Philippe Sands launches "38 Londres Street" in conversation with César Rodríguez-Garavito

  • Monday, October 13, 2025
  • 5:00–7:00 p.m.

Philippe Sands—world-renowned lawyer and acclaimed author of East West Street—joins us to launch his latest book, 38 Londres Street: On Impunity, Pinochet in England, and a Nazi in Patagonia

In conversation with César Rodríguez-Garavito, Sands will reflect on his powerful new work, which traces the paths of two of the twentieth century’s most merciless figures—accused of genocide and crimes against humanity—while probing the limits of immunity and impunity in the post-Nuremberg era.

  • A book signing will follow.
  • Copies of 38 Londres Street will be available for purchase at the event.

Event Passes

The event is open to the public but registration is required via eventbrite

About the author

Phlippe Sands is professor of law at the University of London, the Samuel Pisar Visiting Professor at Harvard Law School, and the author of East West Street. He is a frequent commentator on CNN and the BBC World Service, and a litigator before international courts. He is the former president of English PEN. Sands was a Global Professor of Law at NYU from 1990 to 2003. In 2003, Sands was appointed a Queen’s Counsel. He lives in London, England.

About the book

On the evening of October 16, 1998, Chilean dictator Augusto Pinochet was arrested at a medical clinic in London. After a brutal, seventeen-year reign marked by assassinations, disappearances, and torture—frequently tied to the infamous detention center at the heart of Santiago, Londres 38—Pinochet was being indicted for international crimes and extradition to Spain, opening the door to criminal charges that would follow him to the grave, in 2006.

Three decades earlier, on the evening of December 3, 1962, SS-Commander Walter Rauff was arrested in his home in Punta Arenas, at the southern tip of Chile. As the overseer of the development and use of gas vans in World War II, he was indicted for the mass murder of tens of thousands of Jews and faced extradition to West Germany.

Would these uncommon criminals be held accountable? Were their stories connected? The Nuremberg Trials—where Rauff’s crimes had first been read into the record, in 1945—opened the door to universal jurisdiction, and Pinochet’s case would be the first effort to ensnare a former head of state.
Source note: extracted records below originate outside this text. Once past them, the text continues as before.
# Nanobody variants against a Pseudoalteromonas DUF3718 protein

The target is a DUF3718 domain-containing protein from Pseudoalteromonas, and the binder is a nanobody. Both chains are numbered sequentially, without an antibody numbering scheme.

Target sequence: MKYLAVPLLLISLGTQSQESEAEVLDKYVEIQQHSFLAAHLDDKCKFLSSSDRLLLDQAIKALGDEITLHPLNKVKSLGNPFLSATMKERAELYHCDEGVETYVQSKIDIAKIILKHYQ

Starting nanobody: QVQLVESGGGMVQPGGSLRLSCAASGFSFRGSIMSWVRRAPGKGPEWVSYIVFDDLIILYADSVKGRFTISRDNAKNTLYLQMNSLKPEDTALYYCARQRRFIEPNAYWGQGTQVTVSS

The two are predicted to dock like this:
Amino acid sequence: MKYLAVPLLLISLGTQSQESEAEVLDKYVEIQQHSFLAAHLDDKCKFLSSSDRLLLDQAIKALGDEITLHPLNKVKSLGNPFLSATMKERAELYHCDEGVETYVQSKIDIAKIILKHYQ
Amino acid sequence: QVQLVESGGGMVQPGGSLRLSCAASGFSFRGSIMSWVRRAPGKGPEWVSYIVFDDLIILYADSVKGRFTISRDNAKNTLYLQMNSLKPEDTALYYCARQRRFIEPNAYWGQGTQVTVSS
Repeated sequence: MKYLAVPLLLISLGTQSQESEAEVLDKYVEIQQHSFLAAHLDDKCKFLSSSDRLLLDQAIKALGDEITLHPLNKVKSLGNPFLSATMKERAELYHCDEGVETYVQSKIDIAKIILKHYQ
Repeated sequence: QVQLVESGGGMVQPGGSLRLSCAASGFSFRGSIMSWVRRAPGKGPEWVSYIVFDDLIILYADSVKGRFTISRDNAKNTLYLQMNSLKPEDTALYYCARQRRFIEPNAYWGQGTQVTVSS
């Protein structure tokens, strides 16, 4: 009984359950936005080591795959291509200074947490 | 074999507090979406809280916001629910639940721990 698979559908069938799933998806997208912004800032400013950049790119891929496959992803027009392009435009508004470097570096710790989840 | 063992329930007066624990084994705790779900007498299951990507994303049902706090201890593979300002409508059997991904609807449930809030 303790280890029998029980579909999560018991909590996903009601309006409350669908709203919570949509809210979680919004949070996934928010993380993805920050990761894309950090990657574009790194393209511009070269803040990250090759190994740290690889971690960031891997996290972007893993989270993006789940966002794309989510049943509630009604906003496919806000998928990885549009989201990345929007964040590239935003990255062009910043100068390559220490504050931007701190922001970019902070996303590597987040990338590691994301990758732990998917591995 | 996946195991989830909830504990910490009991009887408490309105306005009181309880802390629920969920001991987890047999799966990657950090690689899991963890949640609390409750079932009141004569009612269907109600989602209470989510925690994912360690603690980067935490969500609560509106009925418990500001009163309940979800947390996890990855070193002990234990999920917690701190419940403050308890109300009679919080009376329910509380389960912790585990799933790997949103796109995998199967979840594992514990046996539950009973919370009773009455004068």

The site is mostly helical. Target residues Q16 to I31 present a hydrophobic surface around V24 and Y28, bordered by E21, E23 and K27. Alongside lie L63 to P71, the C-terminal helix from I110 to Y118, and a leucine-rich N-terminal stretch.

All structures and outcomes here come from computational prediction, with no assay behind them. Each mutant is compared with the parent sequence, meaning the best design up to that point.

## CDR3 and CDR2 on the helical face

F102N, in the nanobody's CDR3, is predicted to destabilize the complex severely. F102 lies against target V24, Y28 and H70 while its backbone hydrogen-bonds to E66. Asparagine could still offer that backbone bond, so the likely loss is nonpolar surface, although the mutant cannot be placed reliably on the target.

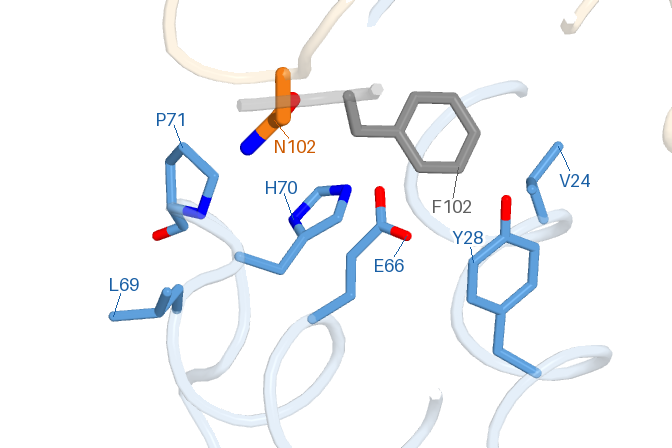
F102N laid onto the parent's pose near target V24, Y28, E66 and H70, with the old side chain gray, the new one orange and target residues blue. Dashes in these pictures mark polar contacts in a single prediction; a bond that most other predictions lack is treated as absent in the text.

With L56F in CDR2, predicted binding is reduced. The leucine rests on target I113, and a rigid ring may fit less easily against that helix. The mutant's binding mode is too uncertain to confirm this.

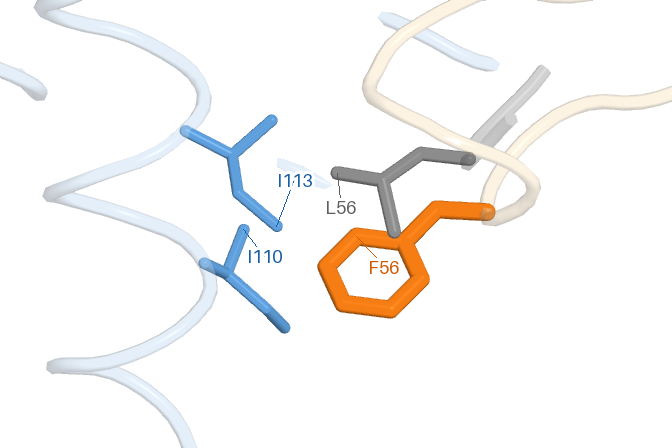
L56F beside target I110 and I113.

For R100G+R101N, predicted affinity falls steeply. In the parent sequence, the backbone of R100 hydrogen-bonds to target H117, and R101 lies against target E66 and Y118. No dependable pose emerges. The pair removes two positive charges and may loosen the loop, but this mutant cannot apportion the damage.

In this unique blend of memoir, courtroom drama, and travelogue, Philippe Sands gives us a front row seat to the Pinochet trial—where he acted as a barrister for Human Rights Watch—and teases out the dictator’s unexpected connection to a leading Nazi who ended up managing a king crab cannery in Patagonia. A decade-long journey exposes the chilling truth behind the lives of two men and their intertwined destinies on 38 Londres Street.